* **THE TASK**: Only lines that contain the word "like" are to be returned from the data below.

* **DATA FOR ANALYSIS**:
Content starts

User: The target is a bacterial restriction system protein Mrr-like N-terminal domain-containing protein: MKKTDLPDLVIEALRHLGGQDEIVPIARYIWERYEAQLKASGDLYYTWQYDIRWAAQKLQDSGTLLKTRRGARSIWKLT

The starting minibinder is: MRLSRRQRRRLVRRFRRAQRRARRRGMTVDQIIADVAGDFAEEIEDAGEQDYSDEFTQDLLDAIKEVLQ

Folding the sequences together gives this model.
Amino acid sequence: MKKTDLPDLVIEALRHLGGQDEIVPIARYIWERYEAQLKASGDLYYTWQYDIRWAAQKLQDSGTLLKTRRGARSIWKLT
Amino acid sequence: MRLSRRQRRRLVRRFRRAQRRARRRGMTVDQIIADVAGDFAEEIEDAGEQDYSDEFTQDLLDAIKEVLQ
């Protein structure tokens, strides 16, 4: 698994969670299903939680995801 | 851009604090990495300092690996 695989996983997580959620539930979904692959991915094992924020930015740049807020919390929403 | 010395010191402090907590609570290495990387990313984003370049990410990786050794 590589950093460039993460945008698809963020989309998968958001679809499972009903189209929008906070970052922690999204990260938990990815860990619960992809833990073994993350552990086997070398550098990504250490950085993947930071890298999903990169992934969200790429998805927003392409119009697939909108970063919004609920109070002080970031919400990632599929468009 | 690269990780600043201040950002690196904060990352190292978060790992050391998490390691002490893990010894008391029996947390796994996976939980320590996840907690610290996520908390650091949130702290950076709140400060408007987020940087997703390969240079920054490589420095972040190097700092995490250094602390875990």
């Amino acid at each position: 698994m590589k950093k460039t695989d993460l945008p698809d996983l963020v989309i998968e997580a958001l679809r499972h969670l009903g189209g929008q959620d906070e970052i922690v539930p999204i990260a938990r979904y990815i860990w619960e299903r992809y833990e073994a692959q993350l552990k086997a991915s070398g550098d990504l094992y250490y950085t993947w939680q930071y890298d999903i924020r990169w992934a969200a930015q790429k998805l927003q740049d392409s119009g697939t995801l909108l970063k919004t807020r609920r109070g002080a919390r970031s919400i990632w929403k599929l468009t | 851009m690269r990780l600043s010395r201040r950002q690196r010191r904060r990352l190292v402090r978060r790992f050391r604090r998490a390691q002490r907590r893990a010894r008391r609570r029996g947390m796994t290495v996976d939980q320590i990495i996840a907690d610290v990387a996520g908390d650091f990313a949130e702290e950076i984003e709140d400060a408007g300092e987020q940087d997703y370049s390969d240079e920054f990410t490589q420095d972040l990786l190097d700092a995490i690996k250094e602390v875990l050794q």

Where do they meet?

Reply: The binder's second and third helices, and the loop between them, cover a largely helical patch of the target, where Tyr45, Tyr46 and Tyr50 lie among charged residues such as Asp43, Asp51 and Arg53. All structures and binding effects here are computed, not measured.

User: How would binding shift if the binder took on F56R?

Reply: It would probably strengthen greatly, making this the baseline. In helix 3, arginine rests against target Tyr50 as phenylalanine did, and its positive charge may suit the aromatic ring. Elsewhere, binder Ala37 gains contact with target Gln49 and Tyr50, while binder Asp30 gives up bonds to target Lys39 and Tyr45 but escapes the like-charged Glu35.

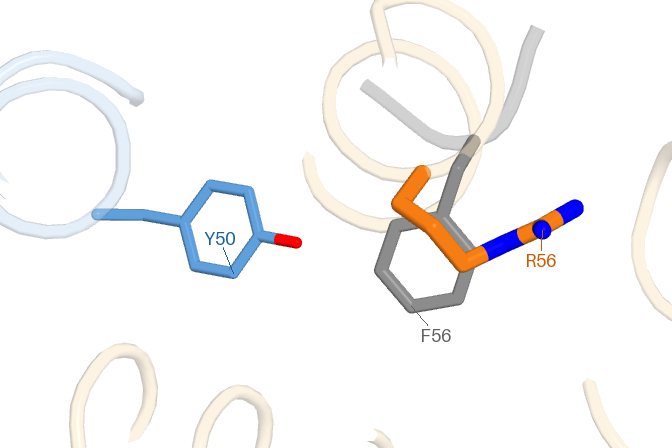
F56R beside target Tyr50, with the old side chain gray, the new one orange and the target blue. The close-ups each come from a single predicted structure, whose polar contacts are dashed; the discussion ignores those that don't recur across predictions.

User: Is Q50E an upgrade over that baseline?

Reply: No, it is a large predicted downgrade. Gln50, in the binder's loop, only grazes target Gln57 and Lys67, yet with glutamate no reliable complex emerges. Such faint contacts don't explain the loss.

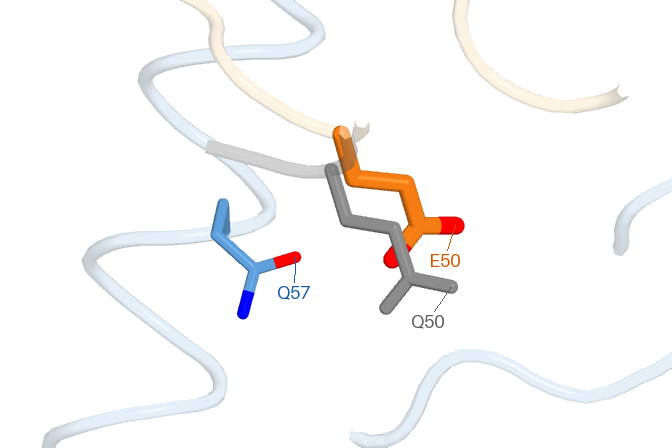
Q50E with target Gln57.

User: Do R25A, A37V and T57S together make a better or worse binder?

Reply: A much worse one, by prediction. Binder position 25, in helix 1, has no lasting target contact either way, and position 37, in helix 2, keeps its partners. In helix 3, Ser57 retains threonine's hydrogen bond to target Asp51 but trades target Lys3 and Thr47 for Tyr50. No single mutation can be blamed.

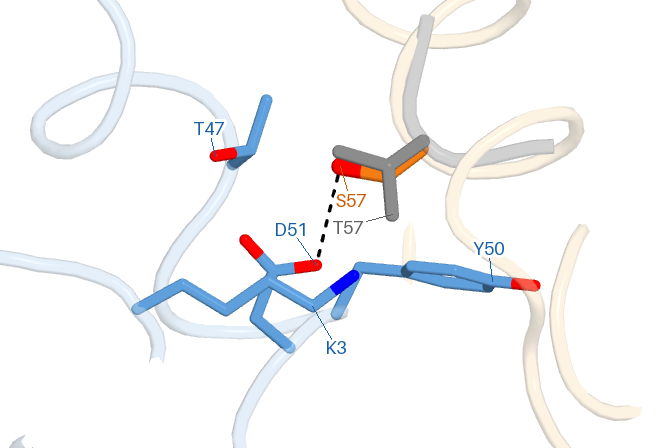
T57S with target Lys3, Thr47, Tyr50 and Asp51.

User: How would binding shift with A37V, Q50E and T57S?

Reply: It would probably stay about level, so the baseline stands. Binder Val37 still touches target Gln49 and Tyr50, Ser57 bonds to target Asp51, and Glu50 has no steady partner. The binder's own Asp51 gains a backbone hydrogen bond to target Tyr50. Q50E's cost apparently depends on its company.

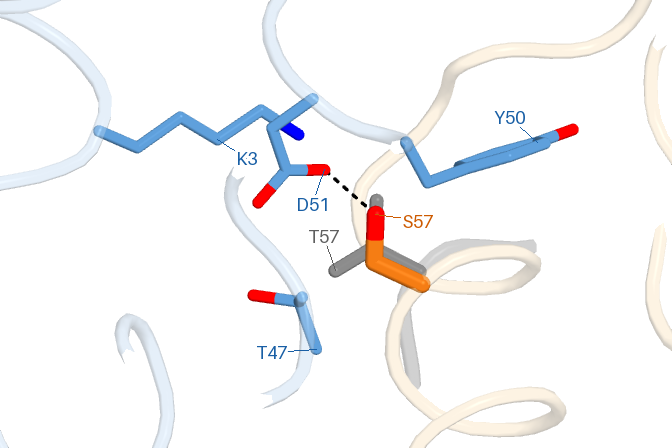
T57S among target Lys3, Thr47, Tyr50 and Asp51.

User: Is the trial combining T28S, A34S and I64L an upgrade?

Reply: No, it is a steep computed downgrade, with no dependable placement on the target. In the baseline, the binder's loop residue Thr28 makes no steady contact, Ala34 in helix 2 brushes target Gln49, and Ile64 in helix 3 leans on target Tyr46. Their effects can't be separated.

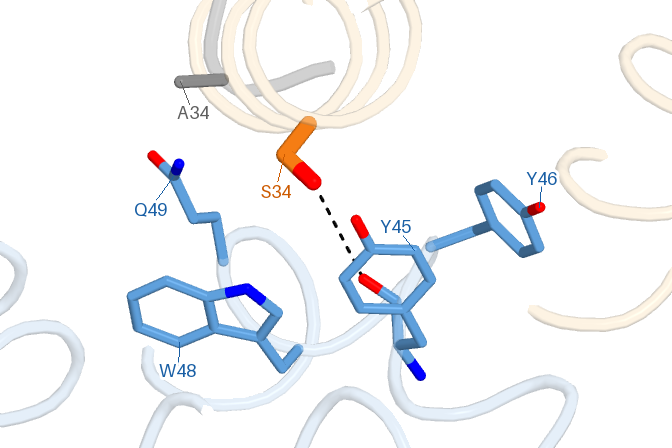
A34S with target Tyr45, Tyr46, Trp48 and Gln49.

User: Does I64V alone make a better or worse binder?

Content ends

* **WORKED SOLUTION**:
User: The target is a bacterial restriction system protein Mrr-like N-terminal domain-containing protein: MKKTDLPDLVIEALRHLGGQDEIVPIARYIWERYEAQLKASGDLYYTWQYDIRWAAQKLQDSGTLLKTRRGARSIWKLT
Reply: It would probably strengthen greatly, making this the baseline. In helix 3, arginine rests against target Tyr50 as phenylalanine did, and its positive charge may suit the aromatic ring. Elsewhere, binder Ala37 gains contact with target Gln49 and Tyr50, while binder Asp30 gives up bonds to target Lys39 and Tyr45 but escapes the like-charged Glu35.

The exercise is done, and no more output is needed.